FRIDAY, Nov. 6, 2020 (HealthDay News) – Americans saw their doctors for preventive and elective care far less often than usual in the first two months of the pandemic shutdown, according to a new study.

That meant far fewer colonoscopies, mammograms, blood sugar tests, vaccines for infants and toddlers, MRIs and more across the United States, according to RAND, the Santa Monica, Calif.-based nonprofit.

Though telehealth visits bridged some of the gap, they only replaced about 40% of in-person visits, the researchers said.

"This adds detailed evidence to the anecdotal reports that Americans quit going to see the doctor when the pandemic shutdown started," said lead author Christopher Whaley, a policy researcher at RAND.

"If important visits are only delayed for a few months, there will likely be no harm. But if patients do not get important screenings, there could be long-term negative health consequences," he said.

The findings were published online Nov. 5 in JAMA Network Open. The report is based on medical records from more than 5 million individuals with private health insurance. The researchers analyzed claims data from 2018 to 2020 from about 200 employers in all 50 states.

The investigators found that, in 2020, overall health care visits declined by 23% in March and 52% in April.

During that time, colonoscopies dropped by 70% compared to March and April of 2019. Mammograms were down 67% among women aged 46 to 64.
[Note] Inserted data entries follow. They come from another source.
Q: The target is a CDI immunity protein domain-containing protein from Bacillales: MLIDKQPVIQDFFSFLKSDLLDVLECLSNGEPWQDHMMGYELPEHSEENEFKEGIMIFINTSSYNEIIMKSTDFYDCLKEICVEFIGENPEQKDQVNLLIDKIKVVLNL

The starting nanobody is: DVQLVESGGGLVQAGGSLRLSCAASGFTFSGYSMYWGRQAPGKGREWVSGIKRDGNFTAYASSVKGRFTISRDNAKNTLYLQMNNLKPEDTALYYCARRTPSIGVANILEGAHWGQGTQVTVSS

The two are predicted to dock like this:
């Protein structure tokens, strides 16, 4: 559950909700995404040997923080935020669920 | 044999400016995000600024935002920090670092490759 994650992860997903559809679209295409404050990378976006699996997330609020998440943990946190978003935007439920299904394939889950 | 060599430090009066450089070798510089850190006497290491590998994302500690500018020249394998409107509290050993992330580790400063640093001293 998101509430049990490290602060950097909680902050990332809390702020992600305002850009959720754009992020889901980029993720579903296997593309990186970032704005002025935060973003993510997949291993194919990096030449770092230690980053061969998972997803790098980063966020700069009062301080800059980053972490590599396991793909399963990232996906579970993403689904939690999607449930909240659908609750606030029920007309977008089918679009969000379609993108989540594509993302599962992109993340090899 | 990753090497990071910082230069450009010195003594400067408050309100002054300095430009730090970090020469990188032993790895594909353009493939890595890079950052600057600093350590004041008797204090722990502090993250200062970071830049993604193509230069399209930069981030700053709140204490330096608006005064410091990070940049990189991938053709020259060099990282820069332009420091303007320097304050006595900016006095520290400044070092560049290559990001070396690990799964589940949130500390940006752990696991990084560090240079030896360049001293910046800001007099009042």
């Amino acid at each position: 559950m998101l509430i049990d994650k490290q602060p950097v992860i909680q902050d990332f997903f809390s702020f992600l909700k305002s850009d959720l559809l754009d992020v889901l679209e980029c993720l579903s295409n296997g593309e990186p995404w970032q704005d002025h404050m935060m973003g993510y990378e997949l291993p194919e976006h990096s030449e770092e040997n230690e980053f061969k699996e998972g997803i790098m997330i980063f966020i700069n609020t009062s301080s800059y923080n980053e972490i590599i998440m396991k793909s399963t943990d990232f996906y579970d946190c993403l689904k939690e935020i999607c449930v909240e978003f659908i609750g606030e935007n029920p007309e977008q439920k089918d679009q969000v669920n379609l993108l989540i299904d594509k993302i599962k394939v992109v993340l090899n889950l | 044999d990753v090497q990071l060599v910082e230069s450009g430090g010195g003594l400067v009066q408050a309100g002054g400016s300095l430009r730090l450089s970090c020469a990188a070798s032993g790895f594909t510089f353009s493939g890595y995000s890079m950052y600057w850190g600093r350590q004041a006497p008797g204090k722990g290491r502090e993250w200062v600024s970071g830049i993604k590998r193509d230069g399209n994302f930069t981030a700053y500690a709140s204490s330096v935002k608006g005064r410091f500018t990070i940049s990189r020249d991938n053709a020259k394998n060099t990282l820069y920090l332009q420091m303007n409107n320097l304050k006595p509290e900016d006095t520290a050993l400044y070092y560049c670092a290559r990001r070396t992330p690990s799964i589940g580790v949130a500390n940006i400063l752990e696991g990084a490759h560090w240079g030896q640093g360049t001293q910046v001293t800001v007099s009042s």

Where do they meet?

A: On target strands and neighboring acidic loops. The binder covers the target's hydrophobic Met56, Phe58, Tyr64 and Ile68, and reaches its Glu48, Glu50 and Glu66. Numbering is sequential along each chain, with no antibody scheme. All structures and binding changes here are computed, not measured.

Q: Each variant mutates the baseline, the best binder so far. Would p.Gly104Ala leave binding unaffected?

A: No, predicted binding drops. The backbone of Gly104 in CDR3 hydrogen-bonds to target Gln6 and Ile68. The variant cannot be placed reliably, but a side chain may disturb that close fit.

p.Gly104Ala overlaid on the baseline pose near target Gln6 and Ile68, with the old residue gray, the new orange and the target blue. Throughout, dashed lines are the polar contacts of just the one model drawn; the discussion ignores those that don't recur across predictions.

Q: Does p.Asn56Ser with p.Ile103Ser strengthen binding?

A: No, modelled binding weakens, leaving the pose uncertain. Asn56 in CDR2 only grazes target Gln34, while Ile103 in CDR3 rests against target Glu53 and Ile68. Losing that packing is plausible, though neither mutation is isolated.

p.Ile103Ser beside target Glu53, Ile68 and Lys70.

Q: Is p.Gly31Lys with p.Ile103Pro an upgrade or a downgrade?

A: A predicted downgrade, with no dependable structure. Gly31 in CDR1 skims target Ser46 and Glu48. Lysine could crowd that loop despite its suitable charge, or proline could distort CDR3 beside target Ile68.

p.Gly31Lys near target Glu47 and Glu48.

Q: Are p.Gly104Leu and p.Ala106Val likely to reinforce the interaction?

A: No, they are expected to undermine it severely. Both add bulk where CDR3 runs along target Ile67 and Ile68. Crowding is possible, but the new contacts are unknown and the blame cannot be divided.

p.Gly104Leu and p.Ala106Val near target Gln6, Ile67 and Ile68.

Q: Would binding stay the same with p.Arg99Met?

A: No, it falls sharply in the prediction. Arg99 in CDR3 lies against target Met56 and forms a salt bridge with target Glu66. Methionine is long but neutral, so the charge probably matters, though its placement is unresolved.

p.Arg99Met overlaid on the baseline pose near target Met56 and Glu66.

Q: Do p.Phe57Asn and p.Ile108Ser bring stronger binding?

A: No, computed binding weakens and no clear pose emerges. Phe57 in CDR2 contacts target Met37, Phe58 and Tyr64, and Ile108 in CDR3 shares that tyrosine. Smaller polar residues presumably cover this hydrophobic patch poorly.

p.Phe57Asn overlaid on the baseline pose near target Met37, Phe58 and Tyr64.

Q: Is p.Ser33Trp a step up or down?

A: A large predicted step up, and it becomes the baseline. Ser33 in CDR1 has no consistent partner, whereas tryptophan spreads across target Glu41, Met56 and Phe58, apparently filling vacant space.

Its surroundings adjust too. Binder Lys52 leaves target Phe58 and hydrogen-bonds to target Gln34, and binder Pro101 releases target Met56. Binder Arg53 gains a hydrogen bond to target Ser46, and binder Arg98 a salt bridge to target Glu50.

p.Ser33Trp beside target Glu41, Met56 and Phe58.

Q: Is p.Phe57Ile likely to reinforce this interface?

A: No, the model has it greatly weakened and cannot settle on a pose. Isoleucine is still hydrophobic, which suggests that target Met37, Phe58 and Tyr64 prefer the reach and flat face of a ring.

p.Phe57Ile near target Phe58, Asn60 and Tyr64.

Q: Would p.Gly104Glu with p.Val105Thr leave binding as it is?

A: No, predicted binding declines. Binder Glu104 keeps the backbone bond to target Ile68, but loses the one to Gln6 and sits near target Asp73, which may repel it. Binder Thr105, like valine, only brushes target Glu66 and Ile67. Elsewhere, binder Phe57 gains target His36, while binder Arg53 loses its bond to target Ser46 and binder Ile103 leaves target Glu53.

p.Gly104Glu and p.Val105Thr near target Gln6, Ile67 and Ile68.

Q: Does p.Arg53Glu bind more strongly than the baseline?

Blood sugar tests dropped more than 50%, while vaccination of children under age 2 was down 22%. Angioplasty procedures to restore blood flow through arteries were down almost 17%. Musculoskeletal surgery, cataract surgery and MRIs all dropped by 45% or more. The researchers also saw a small drop in chemotherapy treatments.

During the same period, use of prescription drugs for asthma rose 11%, while use of prescription cholesterol and diabetes drugs had small decreases, according to the report.

Meanwhile, telemedicine visits skyrocketed, rising more than 4,000% in April 2020 compared to April 2019. But the increase in online appointments replaced only about 40% of the decline in office visits, the team noted in a RAND news release.

Patients in lower-income or predominantly non-white ZIP codes had an increase in telehealth visits that was about one-third lower than for those in wealthier neighborhoods. The researchers cited this as an example of increasing health care disparities during the pandemic.

"The extent to which access barriers to telemedicine contribute to lower rates of in-person care deferral, and thus increases in potential exposure to COVID-19, should be examined in future work," Whaley said.